_SUPPLIED DATA:_
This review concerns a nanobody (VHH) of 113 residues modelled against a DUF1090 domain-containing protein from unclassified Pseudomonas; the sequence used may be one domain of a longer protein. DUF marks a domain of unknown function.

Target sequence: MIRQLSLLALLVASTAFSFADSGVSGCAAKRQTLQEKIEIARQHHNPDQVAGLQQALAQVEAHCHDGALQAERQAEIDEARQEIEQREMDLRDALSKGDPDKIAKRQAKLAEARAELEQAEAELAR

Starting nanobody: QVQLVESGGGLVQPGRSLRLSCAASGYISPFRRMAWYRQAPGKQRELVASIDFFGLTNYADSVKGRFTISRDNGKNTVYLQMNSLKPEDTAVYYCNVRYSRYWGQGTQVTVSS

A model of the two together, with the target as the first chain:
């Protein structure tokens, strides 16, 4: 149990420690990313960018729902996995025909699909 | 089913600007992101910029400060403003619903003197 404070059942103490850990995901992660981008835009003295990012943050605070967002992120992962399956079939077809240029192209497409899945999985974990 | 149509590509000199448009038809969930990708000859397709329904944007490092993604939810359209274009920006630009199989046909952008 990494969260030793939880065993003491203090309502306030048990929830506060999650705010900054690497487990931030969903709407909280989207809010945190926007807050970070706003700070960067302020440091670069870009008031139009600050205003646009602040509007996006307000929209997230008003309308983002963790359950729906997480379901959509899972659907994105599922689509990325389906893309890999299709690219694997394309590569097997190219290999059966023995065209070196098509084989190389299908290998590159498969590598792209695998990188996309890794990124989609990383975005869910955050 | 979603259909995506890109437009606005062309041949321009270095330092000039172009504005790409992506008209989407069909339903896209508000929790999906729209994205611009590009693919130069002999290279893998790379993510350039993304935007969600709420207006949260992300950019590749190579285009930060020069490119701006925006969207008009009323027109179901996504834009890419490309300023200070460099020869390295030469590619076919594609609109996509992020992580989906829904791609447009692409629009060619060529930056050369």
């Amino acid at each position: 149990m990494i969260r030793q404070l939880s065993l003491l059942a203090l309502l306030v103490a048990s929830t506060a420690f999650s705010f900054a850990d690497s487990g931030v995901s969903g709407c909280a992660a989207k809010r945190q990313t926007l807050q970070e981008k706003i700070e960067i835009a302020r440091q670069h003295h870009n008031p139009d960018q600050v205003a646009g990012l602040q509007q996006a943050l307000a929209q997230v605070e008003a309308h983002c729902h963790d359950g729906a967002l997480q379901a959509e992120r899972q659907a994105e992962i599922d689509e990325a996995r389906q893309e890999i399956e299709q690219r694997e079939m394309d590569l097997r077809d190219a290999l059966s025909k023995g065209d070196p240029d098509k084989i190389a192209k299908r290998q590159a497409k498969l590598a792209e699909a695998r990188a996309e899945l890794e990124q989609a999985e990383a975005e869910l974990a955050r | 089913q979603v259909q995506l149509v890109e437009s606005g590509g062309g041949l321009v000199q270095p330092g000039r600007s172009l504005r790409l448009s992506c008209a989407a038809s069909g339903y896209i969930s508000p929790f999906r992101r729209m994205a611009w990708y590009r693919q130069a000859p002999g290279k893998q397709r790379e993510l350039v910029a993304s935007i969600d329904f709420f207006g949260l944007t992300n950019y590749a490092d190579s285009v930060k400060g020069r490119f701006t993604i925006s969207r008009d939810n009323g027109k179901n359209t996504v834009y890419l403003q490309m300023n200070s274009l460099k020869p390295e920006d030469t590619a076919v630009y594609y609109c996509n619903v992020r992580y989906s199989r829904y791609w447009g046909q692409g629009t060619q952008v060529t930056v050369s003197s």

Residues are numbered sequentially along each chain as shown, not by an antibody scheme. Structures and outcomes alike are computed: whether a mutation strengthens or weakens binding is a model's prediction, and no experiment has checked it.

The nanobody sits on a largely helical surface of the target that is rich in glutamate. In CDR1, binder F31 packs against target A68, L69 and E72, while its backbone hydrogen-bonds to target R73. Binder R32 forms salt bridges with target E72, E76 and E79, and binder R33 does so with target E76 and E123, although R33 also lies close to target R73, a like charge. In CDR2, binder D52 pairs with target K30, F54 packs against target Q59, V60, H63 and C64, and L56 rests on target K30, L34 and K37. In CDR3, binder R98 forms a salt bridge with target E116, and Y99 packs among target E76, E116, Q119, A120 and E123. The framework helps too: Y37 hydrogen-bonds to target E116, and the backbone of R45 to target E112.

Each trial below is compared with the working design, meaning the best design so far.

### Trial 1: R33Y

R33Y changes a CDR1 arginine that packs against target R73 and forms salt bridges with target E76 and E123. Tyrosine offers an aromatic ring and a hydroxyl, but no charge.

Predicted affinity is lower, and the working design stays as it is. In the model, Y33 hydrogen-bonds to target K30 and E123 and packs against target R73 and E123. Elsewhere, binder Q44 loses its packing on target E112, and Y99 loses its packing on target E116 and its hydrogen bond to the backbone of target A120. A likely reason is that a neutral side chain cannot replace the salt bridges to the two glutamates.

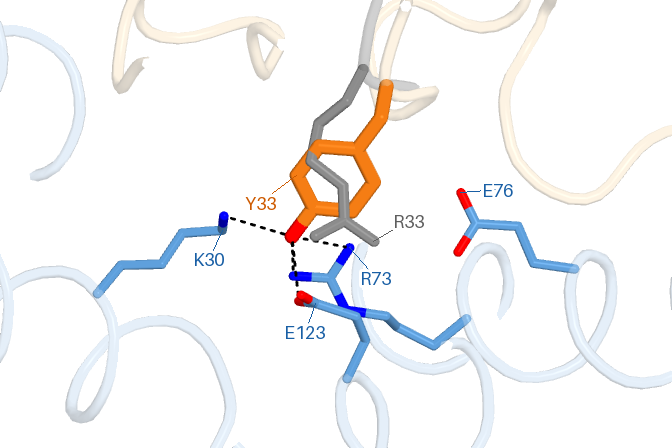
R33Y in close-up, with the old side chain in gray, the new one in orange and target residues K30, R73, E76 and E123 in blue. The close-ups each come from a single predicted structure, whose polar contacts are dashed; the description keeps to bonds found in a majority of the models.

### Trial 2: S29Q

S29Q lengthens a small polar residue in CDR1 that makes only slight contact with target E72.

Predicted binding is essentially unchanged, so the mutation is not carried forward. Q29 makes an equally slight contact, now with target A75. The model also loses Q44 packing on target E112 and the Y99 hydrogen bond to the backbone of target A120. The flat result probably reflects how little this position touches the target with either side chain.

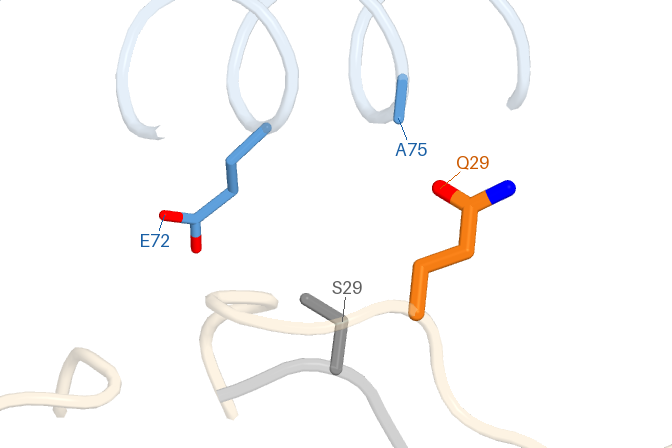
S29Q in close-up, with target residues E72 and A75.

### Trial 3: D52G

_WHAT THE EXERCISE ASKS:_
The lines to copy are those above that contain "sequence".

_ANSWER TO THIS PROBLEM:_
This review concerns a nanobody (VHH) of 113 residues modelled against a DUF1090 domain-containing protein from unclassified Pseudomonas; the sequence used may be one domain of a longer protein. DUF marks a domain of unknown function.
Target sequence: MIRQLSLLALLVASTAFSFADSGVSGCAAKRQTLQEKIEIARQHHNPDQVAGLQQALAQVEAHCHDGALQAERQAEIDEARQEIEQREMDLRDALSKGDPDKIAKRQAKLAEARAELEQAEAELAR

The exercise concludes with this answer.